*** Begin section ***

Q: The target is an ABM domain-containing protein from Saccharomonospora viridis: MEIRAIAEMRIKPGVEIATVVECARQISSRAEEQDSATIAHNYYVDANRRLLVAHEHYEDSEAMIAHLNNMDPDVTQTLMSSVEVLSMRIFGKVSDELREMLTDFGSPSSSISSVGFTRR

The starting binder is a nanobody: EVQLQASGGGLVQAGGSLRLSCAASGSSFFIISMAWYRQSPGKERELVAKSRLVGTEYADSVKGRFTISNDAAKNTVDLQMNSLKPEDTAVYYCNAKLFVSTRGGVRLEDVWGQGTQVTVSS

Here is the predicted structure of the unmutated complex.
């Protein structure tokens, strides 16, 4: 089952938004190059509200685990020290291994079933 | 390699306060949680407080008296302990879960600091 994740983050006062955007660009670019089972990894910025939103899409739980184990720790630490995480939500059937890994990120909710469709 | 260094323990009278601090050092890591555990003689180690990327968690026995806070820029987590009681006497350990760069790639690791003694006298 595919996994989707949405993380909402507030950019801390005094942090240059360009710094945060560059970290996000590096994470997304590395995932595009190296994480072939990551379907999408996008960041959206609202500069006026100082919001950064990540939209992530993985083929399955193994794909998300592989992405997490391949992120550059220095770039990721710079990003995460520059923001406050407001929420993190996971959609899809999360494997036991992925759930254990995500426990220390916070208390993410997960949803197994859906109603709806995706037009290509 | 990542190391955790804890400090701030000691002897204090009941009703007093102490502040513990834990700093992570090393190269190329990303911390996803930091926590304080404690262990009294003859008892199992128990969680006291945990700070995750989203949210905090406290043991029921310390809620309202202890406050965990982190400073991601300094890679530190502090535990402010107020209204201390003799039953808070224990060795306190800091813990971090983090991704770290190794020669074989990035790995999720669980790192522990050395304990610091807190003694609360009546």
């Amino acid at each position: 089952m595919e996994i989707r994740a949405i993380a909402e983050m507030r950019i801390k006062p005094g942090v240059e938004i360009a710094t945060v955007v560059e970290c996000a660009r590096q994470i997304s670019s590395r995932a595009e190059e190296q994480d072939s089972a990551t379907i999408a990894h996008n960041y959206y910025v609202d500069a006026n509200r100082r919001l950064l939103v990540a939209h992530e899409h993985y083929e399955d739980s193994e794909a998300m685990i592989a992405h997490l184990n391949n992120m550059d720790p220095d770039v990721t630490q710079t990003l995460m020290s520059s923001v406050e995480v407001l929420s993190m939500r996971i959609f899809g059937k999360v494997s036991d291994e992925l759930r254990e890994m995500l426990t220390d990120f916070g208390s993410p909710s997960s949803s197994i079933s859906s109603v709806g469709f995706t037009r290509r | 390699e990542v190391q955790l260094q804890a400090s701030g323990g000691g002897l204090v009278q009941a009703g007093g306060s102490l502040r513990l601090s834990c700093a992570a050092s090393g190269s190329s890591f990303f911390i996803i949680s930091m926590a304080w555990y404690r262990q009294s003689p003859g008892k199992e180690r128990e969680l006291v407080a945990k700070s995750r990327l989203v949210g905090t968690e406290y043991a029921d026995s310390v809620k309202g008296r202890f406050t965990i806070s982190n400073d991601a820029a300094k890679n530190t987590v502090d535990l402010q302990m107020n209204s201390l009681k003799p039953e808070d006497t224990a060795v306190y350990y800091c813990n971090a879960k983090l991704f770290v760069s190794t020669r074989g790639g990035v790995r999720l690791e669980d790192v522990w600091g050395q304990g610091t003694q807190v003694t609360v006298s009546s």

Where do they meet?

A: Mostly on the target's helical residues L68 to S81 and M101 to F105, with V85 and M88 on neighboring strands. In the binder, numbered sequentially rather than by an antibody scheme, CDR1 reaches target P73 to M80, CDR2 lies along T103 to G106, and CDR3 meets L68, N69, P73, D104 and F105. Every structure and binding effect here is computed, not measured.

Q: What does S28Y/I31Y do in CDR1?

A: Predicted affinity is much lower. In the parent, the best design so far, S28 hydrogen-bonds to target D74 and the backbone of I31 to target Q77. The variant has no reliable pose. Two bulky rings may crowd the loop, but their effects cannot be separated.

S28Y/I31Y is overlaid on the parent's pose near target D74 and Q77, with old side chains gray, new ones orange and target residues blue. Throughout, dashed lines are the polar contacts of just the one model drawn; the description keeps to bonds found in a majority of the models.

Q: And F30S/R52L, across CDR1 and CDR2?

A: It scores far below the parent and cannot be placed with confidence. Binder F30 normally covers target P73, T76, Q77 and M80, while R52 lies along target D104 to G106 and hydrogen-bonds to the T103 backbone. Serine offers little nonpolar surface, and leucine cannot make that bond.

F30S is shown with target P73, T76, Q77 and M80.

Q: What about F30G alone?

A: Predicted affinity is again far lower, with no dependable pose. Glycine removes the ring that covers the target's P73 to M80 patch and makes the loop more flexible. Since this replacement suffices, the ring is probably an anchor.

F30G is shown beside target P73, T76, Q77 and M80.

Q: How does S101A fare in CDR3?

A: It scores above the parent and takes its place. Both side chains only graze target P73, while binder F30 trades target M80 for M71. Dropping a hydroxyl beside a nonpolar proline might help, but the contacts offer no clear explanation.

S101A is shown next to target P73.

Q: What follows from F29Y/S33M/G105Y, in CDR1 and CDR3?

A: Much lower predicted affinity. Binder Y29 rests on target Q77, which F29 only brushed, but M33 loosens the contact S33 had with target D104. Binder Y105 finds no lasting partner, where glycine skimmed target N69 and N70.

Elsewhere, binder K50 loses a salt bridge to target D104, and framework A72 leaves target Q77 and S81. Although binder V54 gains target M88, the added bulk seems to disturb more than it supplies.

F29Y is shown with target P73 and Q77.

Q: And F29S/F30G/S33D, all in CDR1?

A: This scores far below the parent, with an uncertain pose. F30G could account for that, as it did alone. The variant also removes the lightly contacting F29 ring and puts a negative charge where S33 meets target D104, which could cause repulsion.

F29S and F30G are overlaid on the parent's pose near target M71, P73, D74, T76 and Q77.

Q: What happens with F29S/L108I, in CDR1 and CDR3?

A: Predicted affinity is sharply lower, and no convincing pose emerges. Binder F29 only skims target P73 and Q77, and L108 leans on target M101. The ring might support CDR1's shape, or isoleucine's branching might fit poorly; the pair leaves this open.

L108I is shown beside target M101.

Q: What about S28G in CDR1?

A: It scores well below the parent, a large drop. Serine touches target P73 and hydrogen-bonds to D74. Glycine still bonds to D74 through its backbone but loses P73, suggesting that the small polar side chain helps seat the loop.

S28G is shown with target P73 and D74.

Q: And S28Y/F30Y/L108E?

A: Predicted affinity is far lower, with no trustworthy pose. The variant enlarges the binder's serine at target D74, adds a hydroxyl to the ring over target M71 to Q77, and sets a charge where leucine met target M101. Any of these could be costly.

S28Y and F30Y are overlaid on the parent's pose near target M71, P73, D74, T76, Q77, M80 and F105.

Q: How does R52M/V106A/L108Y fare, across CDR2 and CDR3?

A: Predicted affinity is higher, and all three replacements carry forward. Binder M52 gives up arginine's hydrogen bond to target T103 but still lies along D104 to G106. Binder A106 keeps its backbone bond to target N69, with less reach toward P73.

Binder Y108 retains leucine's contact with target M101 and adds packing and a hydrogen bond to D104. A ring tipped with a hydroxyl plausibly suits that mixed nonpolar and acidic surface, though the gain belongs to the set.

*** End section ***

- **EXERCISE GOAL**
Copy the stretch of the records above that runs from the line with "A: Much lower" through the line with "Q: And S28Y/F30Y/L108E?". Both end lines belong in the copy, and nothing else does.

- **ANSWER BOX**
A: Much lower predicted affinity. Binder Y29 rests on target Q77, which F29 only brushed, but M33 loosens the contact S33 had with target D104. Binder Y105 finds no lasting partner, where glycine skimmed target N69 and N70.

Elsewhere, binder K50 loses a salt bridge to target D104, and framework A72 leaves target Q77 and S81. Although binder V54 gains target M88, the added bulk seems to disturb more than it supplies.

F29Y is shown with target P73 and Q77.

Q: And F29S/F30G/S33D, all in CDR1?

A: This scores far below the parent, with an uncertain pose. F30G could account for that, as it did alone. The variant also removes the lightly contacting F29 ring and puts a negative charge where S33 meets target D104, which could cause repulsion.

F29S and F30G are overlaid on the parent's pose near target M71, P73, D74, T76 and Q77.

Q: What happens with F29S/L108I, in CDR1 and CDR3?

A: Predicted affinity is sharply lower, and no convincing pose emerges. Binder F29 only skims target P73 and Q77, and L108 leans on target M101. The ring might support CDR1's shape, or isoleucine's branching might fit poorly; the pair leaves this open.

L108I is shown beside target M101.

Q: What about S28G in CDR1?

A: It scores well below the parent, a large drop. Serine touches target P73 and hydrogen-bonds to D74. Glycine still bonds to D74 through its backbone but loses P73, suggesting that the small polar side chain helps seat the loop.

S28G is shown with target P73 and D74.

Q: And S28Y/F30Y/L108E?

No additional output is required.